Are Americans Generous?

By Arthur Brooks

Are Americans charitable, or are they stingy? On the one hand, we often hear that American philanthropy is exceptional, by international standards -- a claim that is reinforced by events such as the 2004 South Asian tsunami (the relief efforts for which Americans privately gave more than $1.5 billion) or Hurricane Katrina (to which Americans have probably given $3.4 billion to date). 

On the other hand, the conventional wisdom is often challenged by people who have a different view of Americans' innate generosity. For example, former President and Nobel Peace Prize laureate Jimmy Carter said in 2004 that Americans are indifferent to the suffering of others around the world. "The problem lies among the people of the U.S.," he declared. "It's a different world from ours.
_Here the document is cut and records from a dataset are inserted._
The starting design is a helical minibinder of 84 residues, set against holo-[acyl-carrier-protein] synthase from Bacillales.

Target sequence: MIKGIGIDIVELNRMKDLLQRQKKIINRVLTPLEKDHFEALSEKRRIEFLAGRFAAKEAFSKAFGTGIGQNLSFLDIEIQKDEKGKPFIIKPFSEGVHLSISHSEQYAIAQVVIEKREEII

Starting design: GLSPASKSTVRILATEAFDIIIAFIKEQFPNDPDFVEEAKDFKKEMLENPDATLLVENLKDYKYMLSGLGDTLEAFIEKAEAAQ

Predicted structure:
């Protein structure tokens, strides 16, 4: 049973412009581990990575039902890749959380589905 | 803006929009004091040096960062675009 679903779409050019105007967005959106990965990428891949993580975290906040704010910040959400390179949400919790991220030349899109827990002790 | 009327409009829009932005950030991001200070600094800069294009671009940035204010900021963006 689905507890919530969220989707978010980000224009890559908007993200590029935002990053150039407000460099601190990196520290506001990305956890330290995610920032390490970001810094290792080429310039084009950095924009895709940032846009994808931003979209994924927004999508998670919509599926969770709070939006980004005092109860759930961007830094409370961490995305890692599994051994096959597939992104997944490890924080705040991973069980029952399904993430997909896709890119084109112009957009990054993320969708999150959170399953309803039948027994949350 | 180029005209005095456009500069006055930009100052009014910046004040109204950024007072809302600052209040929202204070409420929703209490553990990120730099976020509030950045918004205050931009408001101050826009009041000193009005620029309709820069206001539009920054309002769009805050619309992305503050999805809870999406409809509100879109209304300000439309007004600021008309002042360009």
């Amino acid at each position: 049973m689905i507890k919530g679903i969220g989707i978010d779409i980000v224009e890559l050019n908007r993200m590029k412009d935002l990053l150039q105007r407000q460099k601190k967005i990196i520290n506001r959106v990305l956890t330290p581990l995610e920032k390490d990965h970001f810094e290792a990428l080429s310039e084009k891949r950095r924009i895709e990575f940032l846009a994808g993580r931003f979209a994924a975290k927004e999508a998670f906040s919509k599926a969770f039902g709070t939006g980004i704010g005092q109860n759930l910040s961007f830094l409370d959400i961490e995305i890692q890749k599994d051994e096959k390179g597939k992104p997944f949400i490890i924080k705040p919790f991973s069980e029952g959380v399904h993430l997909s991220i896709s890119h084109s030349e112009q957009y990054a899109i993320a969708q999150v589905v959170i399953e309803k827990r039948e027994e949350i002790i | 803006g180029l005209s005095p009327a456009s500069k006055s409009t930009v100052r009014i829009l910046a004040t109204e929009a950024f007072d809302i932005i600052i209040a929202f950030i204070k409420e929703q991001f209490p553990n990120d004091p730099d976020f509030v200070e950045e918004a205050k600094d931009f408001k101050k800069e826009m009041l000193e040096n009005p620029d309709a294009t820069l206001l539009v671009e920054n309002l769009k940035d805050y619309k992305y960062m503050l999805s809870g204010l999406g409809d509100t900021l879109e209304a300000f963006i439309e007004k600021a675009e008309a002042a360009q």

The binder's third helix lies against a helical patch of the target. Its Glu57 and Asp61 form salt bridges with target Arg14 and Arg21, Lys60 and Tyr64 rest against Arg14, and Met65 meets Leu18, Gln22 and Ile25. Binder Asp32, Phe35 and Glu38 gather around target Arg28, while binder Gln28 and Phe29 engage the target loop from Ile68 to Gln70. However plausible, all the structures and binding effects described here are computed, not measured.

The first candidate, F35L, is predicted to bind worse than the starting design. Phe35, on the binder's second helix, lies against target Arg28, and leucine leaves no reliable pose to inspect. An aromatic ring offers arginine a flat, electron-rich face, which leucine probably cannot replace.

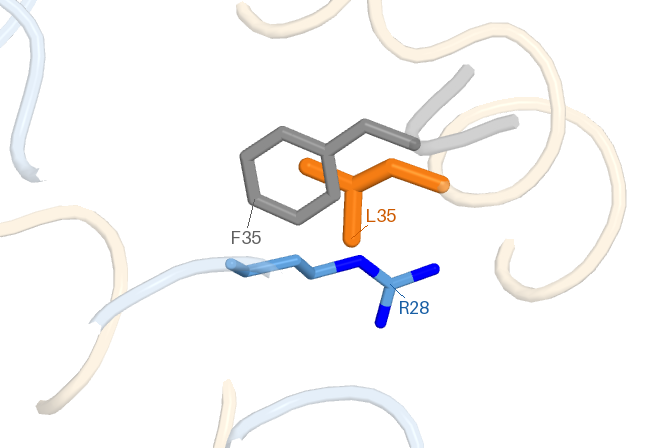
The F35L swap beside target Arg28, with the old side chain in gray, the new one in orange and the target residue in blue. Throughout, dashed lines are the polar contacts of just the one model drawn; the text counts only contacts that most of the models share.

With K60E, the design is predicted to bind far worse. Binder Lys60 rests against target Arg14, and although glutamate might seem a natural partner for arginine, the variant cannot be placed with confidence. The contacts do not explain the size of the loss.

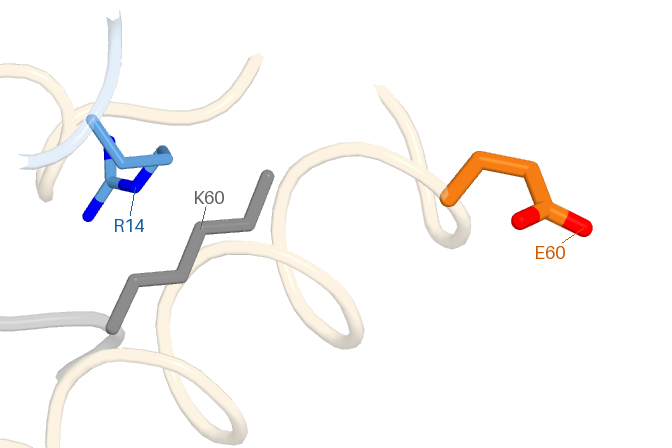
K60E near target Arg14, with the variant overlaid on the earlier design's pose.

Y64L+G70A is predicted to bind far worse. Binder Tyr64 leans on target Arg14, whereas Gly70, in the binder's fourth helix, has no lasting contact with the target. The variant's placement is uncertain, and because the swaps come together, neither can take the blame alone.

And we don't really care about what happens to them." Europeans often add that America is an ungenerous nation because our government foreign aid budget is lower than that of many other developed countries as a proportion of the American economy (although in absolute dollars, we lead the world).

Recent research from the Comparative Nonprofit Sector Project at Johns Hopkins University seems to support the view that America is not as generous as we might have thought. Examining international data collected between 1995 and 2002, the Hopkins researchers concluded that American charity lagged behind that of many Western European nations, including Holland, Sweden, Norway, France, and Great Britain. This surprising conclusion comes after the researchers added volunteer time to money gifts and excluded religious gifts. They valued time at the "average wage of a community worker," and then divided the total sacrifice by each country's gross domestic product (GDP) to estimate the total income (or foregone wages) devoted to charitable purposes.

How should we sort out these claims? Is American generosity actually a myth?

Private Giving

The European claims about stingy American foreign aid are easy to dispense with, because they ignore the enormous private gifts that characterize American generosity (such as donations following the tsunami), and therefore greatly understate true American humanitarian assistance. The U.S. Agency for International Development notes that official U.S. development assistance, at about $10 billion, is roughly 0.1 percent of GDP, but this amount is accompanied annually by about $50 billion in aid from private sources, including foundations, religious congregations, voluntary organizations, universities, corporations, and individuals (in the form of remittances to friends and family). All told, American overseas aid -- mostly private, not public -- comes to about 0.5 percent of GDP (approximately $200 per American). And this does not even count more controversial aid sources, such as military aid and private investment abroad by American businesses. Carol Adelman makes these points in great detail in the Hudson Institute's new Index of Global Philanthropy.

The Hopkins claims are more complicated, and not so easily dismissed. First, there is a built-in problem finding evidence on comparative charity: Data on European giving behavior are seldom collected. While there are multiple new and overlapping data sources on giving in America, one is lucky to find any recent data at all on private giving in Europe. In fact, the Hopkins data on money donations in Europe are mostly from the 1990s. Still, these data show a huge gap in money giving: No western European population comes remotely close to the United States in private charity. Per capita, Americans give three and a half times as much as the French, seven times as much as the Germans, and fourteen times as much as the Italians.

Perhaps this comparison is not a truly fair one, because it does not take account of the fact that average incomes vary between countries quite a bit, as do the prices of goods and services. For example, it would not be realistic to expect a family in Ireland -- with an average annual income that is only two-thirds of an average American family's -- to give as much.

Therefore, it would be useful to see whether the charity gap between America and Europe persists after correcting for average income. To do so, I divide each country's total private giving levels by its price-adjusted gross domestic product (GDP) in the same year, indicating the average percentage of "purchasing power" that a citizen in each country gave to charity that year. But most of the results don't change much. Even accounting for differences in standards of living, average Americans in the 1990s gave more than twice as much of their incomes to charity as the Dutch, almost three times as much as the French, more than five times as much as the Germans, and ten times as much as the Italians. Similar adjustments for differences in tax systems have little impact on the difference in private giving between the U.S. and Europe. In other words, Europeans simply give far less money, privately, than Americans.